The EPA is talking out both sides of its mouth on carbon capture and storage (CCS) technology. On one side, it is proposing that all new coal-fired power plants in the U.S. use it, while on the other, saying that the technology is prohibitively expensive and therefore not required for chemical plants. Such inconsistency suggests a political, rather than scientific, mission and sets it up for legal challenges.

CCS theoretically separates carbon dioxide from exhaust and pumps it into underground reservoirs for storage. It is still at the theoretical stage because it has not been demonstrated on a large-scale power plant anywhere in the world. It has also been estimated to increase capital costs by 25 percent. Since the Clean Air Act requires the EPA’s regulations use technology that is both adequately demonstrated and reasonably costly, CCS mandates seem to be precluded on two fronts.

Regional EPA offices have recognized this. On Nov. 25th, the Texas office decided that Exxon Mobil would not have to install the technology in its planned chemical plant (which also produces carbon dioxide) in Harris County because it would be prohibitively expensive. Though the Sierra Club challenged this decision, two weeks ago, three administrative judges on the Environmental Appeals Board upheld it, saying that the “addition of CCS would increase the total capital project costs by more than 25 percent.”
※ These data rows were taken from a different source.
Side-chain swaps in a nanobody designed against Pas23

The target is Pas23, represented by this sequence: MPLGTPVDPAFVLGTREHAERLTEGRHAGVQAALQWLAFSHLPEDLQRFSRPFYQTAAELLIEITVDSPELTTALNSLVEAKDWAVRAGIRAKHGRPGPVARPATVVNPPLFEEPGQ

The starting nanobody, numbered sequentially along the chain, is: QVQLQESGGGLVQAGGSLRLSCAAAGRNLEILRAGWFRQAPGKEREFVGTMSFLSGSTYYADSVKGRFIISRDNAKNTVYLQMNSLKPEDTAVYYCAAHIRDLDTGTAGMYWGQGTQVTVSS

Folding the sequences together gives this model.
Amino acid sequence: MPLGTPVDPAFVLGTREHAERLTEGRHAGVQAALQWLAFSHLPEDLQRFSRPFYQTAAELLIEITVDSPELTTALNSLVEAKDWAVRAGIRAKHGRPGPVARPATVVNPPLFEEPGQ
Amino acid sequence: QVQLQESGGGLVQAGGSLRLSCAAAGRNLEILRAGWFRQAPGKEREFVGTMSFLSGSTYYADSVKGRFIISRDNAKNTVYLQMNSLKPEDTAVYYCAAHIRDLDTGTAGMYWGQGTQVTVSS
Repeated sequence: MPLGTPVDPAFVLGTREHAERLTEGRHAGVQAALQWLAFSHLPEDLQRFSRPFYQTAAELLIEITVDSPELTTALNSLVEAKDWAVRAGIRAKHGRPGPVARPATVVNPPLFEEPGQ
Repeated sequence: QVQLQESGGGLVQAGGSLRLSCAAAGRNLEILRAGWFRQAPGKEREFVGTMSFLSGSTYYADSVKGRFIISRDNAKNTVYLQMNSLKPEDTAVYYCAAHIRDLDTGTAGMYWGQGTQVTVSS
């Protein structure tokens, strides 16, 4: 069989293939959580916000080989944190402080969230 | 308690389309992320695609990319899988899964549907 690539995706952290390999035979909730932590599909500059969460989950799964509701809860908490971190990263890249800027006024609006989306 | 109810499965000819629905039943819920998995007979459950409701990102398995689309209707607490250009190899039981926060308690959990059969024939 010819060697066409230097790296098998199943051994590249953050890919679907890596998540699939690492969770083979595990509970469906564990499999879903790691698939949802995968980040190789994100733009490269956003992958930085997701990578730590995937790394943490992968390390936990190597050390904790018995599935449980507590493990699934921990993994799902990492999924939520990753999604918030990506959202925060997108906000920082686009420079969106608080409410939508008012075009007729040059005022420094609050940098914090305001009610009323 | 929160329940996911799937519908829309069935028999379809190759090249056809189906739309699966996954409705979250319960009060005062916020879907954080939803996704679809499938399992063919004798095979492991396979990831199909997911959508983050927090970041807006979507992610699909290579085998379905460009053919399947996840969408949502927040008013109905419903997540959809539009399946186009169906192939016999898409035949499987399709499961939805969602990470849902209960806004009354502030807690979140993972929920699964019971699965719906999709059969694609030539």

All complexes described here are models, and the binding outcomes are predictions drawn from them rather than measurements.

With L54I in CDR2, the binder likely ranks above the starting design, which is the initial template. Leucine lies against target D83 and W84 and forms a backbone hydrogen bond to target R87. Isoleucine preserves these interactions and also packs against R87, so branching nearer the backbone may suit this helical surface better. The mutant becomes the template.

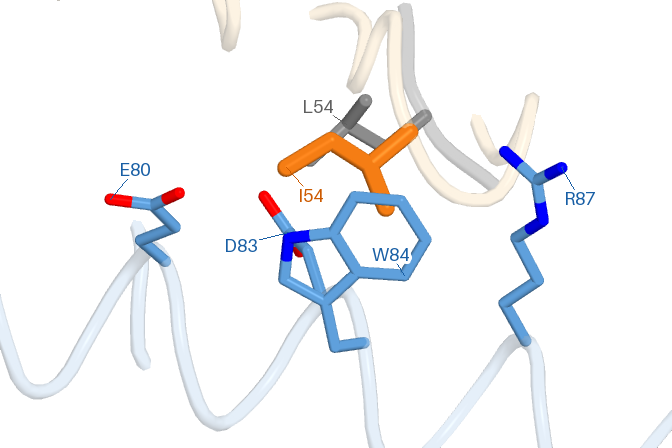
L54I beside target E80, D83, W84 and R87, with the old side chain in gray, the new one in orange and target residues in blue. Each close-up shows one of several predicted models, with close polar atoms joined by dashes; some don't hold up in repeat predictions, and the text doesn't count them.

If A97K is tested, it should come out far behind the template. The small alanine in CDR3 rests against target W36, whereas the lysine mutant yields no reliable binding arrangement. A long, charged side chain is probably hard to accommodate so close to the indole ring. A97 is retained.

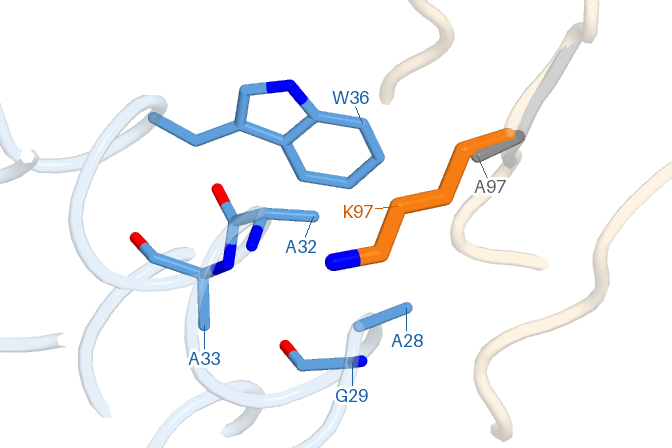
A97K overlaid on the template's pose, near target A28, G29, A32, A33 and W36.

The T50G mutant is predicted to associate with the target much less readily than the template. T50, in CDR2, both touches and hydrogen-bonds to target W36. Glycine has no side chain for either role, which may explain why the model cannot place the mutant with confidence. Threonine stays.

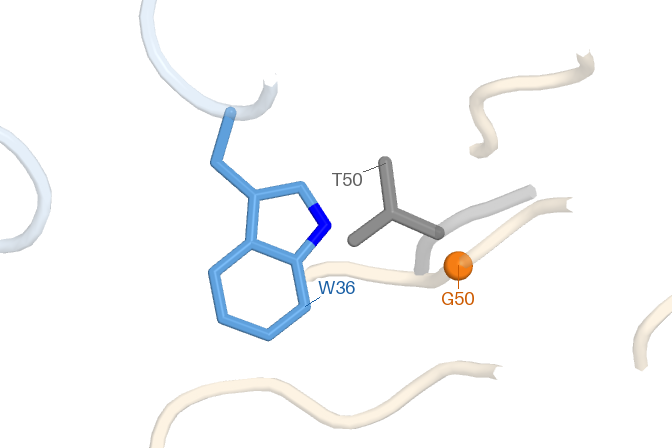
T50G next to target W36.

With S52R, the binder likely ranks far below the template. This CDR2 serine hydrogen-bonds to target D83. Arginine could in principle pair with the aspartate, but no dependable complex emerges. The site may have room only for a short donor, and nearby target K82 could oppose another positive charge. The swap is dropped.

But the EPA head office keeps plowing ahead with its CCS regulation for power plants, planning to propose similar rules for existing plants on June 2. It defends CCS as economically viable despite its own proposals putting capital cost increases at 35 percent. Administrator Gina McCarthy recently said, “CCS is a technology that is feasible. It is ready today.” But many technical experts, including Nobel Prize-winning Burton Richter say otherwise, declaring the technology unready for widespread implementation.
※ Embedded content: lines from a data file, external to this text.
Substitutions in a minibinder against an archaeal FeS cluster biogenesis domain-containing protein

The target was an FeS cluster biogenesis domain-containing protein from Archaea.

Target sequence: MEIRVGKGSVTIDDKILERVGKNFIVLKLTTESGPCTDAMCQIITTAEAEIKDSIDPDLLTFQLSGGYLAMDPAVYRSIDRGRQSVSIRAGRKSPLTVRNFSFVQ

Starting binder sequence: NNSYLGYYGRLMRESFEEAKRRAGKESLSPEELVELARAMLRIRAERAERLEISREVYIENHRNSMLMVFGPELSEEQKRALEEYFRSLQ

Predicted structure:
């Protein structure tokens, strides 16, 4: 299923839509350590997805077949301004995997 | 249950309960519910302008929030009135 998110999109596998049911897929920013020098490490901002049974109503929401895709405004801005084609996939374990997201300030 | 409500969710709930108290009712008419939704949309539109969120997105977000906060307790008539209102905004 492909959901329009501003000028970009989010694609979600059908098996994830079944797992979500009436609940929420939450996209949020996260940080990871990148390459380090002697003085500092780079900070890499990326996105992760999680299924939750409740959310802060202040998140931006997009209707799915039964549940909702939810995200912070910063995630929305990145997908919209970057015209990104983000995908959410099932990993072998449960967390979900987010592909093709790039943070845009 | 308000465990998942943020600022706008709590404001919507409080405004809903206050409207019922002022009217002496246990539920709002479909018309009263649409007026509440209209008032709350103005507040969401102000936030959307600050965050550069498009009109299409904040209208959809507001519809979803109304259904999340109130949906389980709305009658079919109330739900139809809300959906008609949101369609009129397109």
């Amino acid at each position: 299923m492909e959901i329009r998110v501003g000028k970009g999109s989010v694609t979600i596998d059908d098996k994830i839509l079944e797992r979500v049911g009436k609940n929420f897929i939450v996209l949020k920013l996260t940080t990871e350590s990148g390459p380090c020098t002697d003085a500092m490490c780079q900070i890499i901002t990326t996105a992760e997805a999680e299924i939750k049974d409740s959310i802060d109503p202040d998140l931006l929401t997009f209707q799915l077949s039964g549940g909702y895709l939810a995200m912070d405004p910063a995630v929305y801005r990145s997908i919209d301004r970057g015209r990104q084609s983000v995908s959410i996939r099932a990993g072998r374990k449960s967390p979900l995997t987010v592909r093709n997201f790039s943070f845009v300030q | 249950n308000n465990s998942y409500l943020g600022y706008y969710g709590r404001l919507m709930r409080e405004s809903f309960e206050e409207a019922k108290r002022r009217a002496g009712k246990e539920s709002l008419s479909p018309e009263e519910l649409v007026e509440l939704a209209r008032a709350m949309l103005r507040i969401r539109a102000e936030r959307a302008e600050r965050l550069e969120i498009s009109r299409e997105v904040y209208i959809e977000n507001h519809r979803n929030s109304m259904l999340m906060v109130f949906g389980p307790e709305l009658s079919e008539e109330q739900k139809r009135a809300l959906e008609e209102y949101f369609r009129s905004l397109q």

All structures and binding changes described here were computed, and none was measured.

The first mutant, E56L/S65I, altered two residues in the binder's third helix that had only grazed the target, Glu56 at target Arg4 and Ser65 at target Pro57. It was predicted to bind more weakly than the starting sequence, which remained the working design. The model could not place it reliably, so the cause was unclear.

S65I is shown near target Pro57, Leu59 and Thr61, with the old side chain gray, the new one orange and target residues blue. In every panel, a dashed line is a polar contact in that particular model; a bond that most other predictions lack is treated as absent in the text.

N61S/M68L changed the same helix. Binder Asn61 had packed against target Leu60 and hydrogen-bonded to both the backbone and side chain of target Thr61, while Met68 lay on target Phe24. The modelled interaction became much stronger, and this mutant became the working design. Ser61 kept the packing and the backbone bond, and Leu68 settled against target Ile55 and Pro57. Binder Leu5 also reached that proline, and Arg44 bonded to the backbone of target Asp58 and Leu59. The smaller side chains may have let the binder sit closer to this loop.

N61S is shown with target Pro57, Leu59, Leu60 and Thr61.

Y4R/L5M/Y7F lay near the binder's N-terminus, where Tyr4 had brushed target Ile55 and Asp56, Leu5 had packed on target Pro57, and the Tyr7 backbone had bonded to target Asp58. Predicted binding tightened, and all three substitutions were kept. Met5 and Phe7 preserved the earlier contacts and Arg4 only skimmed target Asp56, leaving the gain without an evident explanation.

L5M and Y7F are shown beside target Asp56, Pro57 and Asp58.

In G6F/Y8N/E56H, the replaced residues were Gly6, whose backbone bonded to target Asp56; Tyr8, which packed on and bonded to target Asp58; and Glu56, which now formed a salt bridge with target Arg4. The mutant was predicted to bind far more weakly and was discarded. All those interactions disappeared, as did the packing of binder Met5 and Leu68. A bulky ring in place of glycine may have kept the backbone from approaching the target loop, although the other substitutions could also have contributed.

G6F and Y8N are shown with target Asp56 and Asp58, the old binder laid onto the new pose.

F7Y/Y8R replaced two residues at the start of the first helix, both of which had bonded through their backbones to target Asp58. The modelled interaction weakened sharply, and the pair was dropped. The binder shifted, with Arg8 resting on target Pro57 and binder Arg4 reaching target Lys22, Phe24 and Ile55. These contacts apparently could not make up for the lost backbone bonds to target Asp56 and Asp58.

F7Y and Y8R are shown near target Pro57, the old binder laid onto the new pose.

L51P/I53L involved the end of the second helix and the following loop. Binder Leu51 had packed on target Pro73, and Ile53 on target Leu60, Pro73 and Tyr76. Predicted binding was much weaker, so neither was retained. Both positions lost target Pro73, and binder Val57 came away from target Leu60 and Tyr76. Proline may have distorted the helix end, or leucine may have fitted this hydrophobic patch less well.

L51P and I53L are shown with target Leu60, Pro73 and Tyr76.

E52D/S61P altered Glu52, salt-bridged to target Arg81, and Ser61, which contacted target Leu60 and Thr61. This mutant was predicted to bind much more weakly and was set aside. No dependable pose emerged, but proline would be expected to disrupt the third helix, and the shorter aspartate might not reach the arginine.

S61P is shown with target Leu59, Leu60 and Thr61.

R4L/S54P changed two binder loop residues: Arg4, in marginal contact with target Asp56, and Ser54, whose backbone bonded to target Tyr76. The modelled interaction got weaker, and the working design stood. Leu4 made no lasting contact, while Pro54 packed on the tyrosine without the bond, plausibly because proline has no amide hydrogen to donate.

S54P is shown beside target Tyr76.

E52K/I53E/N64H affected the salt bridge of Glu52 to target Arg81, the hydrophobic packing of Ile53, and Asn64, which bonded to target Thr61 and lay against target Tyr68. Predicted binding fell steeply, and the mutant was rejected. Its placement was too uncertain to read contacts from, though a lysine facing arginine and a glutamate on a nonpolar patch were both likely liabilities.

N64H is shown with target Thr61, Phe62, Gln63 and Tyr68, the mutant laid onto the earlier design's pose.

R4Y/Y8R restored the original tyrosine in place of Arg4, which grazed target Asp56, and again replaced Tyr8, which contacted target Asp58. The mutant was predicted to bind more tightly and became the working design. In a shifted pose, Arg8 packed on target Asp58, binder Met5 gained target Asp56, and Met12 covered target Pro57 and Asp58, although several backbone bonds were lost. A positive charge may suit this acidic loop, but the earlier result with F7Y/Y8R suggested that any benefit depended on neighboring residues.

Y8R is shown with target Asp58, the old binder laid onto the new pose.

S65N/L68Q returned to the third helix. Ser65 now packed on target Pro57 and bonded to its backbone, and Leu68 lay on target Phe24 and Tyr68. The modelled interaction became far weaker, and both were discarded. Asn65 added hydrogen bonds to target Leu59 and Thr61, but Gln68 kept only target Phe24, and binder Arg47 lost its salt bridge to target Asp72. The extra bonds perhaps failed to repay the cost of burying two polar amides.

In addition to making it look unscientific, the EPA’s flip-flopping on the issue sets it up for legal challenge. How can the federal office find it economically viable for one application while at the same time its regional ones find it prohibitively expensive for another? Using the Texas decision as precedent, legal challengers can claim that the mandate is unlawful under the Clean Air Act because it’s cost prohibitive. Let the lawsuits begin.